对她不敬的人,根本无需她浪费心思,亲自动手收税,会有无数人帮着她。
她的过去,何止是高高在上?
根本就是尊贵无双!
在今天之前,云倾从来没觉得有什么不对。
成仙要历劫,凤凰要涅槃。
她从云巅跌下来,想要重新爬回去,就势必要经历这些。
可是今天这一幕,忽然让云倾察觉到了,一抹淡淡的,从未有过的委屈。
她怎么能够不委屈呢?
遭遇背叛,亲眼看到那么多的同伴一个个死在她面前,被最信任的人一刀穿心,孤独地死在去……死不瞑目!

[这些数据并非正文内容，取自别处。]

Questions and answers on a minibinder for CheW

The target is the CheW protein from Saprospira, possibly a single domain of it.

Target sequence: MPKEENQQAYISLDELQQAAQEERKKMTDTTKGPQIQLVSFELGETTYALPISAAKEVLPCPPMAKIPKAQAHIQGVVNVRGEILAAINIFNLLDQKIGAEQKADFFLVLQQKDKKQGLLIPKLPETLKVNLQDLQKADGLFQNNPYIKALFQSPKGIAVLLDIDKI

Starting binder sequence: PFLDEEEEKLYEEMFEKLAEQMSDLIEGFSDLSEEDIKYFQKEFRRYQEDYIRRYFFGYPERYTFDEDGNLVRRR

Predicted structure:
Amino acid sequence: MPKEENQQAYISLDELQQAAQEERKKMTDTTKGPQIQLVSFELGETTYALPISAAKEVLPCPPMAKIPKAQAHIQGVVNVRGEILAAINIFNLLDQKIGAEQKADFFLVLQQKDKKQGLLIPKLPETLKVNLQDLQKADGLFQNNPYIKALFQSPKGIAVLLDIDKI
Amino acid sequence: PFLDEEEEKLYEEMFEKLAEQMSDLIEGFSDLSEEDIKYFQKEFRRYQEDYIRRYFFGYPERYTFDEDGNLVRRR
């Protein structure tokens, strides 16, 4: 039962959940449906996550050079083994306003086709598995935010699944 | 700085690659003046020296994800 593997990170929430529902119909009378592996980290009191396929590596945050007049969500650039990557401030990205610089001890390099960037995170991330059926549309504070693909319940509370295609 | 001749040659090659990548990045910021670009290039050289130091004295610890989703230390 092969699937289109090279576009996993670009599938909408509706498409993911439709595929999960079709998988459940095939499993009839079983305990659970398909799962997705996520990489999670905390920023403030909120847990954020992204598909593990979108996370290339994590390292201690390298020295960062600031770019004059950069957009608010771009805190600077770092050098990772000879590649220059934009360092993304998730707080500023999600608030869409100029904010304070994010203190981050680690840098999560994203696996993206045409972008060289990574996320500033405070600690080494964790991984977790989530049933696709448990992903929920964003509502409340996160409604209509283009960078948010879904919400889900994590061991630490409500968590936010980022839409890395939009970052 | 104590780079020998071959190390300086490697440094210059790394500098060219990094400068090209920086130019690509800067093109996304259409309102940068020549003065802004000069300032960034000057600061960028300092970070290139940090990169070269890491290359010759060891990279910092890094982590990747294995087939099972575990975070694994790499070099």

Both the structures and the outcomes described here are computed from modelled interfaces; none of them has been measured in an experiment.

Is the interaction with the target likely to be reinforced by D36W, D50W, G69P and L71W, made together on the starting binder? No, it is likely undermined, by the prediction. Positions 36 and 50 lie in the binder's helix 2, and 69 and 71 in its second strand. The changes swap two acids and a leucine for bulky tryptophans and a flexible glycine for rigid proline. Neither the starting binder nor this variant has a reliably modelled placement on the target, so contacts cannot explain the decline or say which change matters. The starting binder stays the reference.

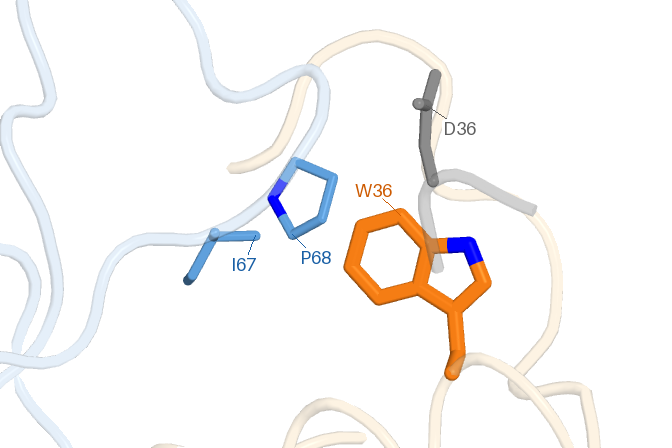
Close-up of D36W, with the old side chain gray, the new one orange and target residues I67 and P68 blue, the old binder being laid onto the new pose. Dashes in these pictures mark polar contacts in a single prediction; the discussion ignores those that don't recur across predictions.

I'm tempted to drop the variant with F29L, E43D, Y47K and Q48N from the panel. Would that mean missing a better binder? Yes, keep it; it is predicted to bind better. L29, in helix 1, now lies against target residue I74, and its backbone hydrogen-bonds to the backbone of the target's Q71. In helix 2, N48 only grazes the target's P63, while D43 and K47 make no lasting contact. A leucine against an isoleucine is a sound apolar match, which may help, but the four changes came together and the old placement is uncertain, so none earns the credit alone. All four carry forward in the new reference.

之后重生到另一个女孩身上,那女孩不止孤苦伶仃,还背负着血海深仇……这样两辈子的人生,怎么能够不委屈呢?
大概是从来没有感受到过这种情绪,云倾茫然失措过后,心底升起了淡淡的惊惶。
她不应该出现这种软弱的情绪!
云倾心慌地敛了那一闪而逝的委屈与脆弱,冲着北冥夜煊,露出一个笑容,轻轻地说道——
对不起,谢谢你。
对不起——
一直都不知道,原来你喜欢我。
谢谢你——
喜欢我。
北冥夜煊似乎听到了她的话,鬼魅的黑眸,在一瞬间燃起了一抹惊慌。
他隐约察觉到云倾似乎发现了什么,修长的双手无意识地握紧了栏杆,紧紧地盯着她的眼睛。
然后他又清晰地看到了对方轻声道——
谢谢你,对不起。
谢谢你——
愿意喜欢我。
对不起——
我也不知道,我能不能够……喜欢你。
北冥夜煊心脏骤然下沉,眼底出现一抹惊慌失措的苍白。